* **WORK REQUEST**: Match on the string "Repeated" in the entries below and return every matching line.

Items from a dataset
_ _ _
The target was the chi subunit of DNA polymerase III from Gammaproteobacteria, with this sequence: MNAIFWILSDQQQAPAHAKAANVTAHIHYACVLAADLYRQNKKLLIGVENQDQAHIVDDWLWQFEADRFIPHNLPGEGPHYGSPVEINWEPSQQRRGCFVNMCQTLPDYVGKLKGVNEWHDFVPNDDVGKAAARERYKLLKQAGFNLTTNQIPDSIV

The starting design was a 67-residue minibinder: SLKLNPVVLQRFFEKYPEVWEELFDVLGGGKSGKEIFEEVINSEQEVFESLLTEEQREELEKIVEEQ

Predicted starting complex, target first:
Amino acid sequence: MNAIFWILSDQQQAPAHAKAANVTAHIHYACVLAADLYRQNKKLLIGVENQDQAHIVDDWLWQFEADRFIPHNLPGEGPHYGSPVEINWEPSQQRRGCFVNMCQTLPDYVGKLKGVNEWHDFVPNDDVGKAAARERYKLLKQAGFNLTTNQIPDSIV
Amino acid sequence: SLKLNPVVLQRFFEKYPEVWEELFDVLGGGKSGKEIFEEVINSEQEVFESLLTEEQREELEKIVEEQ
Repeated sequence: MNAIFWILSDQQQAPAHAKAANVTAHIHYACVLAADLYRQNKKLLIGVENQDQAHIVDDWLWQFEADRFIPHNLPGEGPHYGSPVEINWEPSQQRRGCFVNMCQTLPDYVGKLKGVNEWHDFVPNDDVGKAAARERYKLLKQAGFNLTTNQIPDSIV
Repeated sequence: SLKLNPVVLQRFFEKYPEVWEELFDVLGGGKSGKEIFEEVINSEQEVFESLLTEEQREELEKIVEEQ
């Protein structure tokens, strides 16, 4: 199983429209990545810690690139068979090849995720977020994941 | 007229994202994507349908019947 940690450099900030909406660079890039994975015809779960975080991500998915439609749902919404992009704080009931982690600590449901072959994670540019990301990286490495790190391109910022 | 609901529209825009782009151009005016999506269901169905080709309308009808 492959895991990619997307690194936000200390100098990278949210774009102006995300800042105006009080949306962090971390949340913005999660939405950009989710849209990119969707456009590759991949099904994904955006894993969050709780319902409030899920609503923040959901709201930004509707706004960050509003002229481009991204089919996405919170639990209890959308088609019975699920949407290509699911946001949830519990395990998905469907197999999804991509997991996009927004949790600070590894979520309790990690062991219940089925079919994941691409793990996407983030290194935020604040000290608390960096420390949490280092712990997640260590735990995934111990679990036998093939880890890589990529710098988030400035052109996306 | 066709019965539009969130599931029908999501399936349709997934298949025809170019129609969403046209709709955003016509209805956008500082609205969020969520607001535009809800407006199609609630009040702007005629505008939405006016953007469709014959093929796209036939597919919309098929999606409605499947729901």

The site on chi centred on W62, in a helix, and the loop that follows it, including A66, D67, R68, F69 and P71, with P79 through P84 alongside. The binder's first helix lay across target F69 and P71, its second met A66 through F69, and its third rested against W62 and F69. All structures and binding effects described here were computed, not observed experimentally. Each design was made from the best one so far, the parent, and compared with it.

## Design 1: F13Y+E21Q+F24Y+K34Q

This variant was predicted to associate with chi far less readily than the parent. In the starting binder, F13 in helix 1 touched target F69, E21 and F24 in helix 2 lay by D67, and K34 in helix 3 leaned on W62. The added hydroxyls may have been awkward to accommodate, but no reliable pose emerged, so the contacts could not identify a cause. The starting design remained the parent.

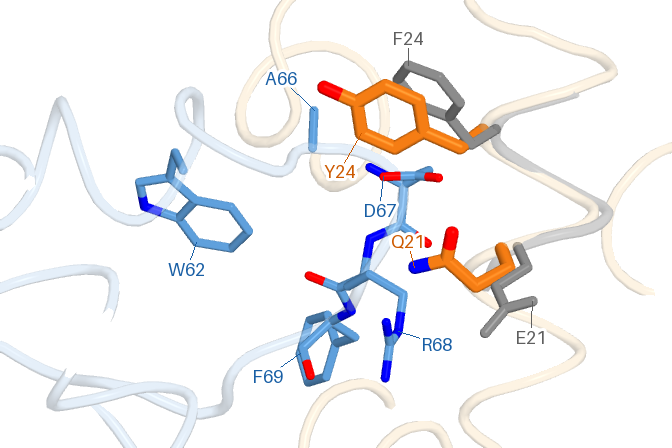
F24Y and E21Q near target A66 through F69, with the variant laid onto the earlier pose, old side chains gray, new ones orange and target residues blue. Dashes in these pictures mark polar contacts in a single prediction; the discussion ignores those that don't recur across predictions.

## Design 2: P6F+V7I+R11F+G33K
_ _ _
* **YOUR SOLUTION**:
Repeated sequence: MNAIFWILSDQQQAPAHAKAANVTAHIHYACVLAADLYRQNKKLLIGVENQDQAHIVDDWLWQFEADRFIPHNLPGEGPHYGSPVEINWEPSQQRRGCFVNMCQTLPDYVGKLKGVNEWHDFVPNDDVGKAAARERYKLLKQAGFNLTTNQIPDSIV
Repeated sequence: SLKLNPVVLQRFFEKYPEVWEELFDVLGGGKSGKEIFEEVINSEQEVFESLLTEEQREELEKIVEEQ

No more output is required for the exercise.